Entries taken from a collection
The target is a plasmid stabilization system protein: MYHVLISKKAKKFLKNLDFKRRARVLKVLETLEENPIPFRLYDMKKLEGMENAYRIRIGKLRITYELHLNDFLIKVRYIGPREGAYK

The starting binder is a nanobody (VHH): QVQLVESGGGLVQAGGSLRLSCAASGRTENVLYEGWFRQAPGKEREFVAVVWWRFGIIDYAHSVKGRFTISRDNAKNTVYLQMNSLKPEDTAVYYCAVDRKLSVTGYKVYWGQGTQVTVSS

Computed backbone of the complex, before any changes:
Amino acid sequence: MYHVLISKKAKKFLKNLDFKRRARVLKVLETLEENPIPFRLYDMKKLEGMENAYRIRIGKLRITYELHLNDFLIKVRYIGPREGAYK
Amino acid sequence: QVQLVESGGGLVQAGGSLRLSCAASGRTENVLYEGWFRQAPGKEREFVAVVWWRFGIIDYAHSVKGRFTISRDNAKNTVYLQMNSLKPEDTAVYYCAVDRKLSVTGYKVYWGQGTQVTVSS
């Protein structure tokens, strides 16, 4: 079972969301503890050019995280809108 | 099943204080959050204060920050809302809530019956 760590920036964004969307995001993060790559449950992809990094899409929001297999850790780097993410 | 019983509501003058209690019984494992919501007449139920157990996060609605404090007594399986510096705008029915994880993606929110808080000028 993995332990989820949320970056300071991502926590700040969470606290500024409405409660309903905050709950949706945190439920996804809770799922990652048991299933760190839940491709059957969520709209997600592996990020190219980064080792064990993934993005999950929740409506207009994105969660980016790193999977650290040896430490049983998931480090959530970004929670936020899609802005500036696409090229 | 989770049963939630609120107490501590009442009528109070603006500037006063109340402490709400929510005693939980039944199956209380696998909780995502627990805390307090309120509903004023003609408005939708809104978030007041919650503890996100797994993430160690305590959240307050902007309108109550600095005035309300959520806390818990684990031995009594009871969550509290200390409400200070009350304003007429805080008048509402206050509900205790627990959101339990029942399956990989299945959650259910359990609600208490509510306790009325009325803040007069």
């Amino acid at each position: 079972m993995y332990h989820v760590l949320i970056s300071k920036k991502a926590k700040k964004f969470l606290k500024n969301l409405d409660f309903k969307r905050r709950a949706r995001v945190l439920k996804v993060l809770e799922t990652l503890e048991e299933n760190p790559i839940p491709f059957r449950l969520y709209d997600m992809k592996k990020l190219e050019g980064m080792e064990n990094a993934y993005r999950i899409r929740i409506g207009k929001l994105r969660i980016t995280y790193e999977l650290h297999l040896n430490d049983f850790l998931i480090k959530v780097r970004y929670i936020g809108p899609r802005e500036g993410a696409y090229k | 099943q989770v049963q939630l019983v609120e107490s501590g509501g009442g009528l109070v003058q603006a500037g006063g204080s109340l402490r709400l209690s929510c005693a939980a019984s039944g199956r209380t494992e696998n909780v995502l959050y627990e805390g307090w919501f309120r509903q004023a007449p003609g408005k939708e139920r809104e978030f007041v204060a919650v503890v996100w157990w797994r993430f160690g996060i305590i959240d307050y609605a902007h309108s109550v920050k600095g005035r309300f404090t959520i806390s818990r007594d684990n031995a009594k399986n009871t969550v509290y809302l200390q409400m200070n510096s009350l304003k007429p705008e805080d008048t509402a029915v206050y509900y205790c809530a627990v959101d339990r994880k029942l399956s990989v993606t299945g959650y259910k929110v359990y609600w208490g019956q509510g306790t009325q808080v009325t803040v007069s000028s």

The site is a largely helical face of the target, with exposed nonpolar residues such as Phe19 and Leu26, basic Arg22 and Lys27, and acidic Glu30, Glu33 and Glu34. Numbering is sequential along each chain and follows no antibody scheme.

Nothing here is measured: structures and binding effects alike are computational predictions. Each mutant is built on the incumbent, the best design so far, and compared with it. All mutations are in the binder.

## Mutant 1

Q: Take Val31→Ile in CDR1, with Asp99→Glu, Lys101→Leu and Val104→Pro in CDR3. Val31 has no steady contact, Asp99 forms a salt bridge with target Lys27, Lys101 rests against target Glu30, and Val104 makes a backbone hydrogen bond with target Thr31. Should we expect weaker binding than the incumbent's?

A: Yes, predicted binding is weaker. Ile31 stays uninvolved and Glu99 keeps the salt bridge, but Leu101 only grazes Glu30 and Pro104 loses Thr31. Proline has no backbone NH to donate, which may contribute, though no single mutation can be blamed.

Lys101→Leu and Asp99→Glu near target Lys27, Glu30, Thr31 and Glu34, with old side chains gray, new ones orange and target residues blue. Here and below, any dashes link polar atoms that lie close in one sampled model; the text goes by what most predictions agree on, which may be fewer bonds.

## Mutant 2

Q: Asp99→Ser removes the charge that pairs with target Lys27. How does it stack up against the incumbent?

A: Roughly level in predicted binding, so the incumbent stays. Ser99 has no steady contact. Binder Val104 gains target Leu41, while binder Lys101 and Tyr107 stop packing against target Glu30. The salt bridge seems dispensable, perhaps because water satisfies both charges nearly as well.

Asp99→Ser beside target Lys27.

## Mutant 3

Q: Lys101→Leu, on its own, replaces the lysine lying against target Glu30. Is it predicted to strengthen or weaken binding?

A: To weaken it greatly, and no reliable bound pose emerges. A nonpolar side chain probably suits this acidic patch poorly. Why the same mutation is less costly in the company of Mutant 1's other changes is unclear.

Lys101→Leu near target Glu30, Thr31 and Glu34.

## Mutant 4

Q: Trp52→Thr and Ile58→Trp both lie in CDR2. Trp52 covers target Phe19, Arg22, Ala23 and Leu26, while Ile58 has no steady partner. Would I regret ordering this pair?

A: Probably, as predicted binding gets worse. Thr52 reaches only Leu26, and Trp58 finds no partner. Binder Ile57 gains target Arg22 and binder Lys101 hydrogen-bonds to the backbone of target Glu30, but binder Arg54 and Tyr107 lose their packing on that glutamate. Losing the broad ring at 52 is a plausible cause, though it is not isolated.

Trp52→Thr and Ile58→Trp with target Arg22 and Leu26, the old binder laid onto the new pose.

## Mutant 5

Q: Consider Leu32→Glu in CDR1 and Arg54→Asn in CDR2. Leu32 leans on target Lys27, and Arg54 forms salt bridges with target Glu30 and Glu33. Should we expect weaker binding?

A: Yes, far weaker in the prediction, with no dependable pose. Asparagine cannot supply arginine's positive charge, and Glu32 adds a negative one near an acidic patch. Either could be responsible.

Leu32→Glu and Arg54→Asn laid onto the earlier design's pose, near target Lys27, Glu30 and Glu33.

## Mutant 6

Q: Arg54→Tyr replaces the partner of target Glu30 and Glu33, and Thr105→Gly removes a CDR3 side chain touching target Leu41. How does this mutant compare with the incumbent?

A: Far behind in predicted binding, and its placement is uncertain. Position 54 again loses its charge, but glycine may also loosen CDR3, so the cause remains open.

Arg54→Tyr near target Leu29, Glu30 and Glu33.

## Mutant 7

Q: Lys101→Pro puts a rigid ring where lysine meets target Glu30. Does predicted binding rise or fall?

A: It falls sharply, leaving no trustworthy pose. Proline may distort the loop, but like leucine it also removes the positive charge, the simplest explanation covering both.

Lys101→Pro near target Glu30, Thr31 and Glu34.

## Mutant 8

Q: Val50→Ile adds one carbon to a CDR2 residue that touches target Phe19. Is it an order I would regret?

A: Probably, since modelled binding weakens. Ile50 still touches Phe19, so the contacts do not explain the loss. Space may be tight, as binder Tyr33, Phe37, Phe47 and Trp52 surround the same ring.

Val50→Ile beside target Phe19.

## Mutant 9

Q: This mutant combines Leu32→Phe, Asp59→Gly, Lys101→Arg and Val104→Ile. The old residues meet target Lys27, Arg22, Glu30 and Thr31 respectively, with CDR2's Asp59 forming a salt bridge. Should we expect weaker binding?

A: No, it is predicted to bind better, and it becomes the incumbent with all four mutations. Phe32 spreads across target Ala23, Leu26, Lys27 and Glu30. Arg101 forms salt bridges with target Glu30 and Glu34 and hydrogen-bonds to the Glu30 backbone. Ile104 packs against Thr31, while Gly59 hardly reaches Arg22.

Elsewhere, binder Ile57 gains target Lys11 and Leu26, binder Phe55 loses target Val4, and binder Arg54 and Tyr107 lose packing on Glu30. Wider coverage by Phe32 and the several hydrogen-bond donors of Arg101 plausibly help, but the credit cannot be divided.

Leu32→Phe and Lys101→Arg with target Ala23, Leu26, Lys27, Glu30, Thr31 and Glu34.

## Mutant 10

-- What is being asked --
The answer should contain only the lines from the first line of the entries through the line holding "The starting binder", each exactly as written.

-- Solution to this exercise --
The target is a plasmid stabilization system protein: MYHVLISKKAKKFLKNLDFKRRARVLKVLETLEENPIPFRLYDMKKLEGMENAYRIRIGKLRITYELHLNDFLIKVRYIGPREGAYK

The starting binder is a nanobody (VHH): QVQLVESGGGLVQAGGSLRLSCAASGRTENVLYEGWFRQAPGKEREFVAVVWWRFGIIDYAHSVKGRFTISRDNAKNTVYLQMNSLKPEDTAVYYCAVDRKLSVTGYKVYWGQGTQVTVSS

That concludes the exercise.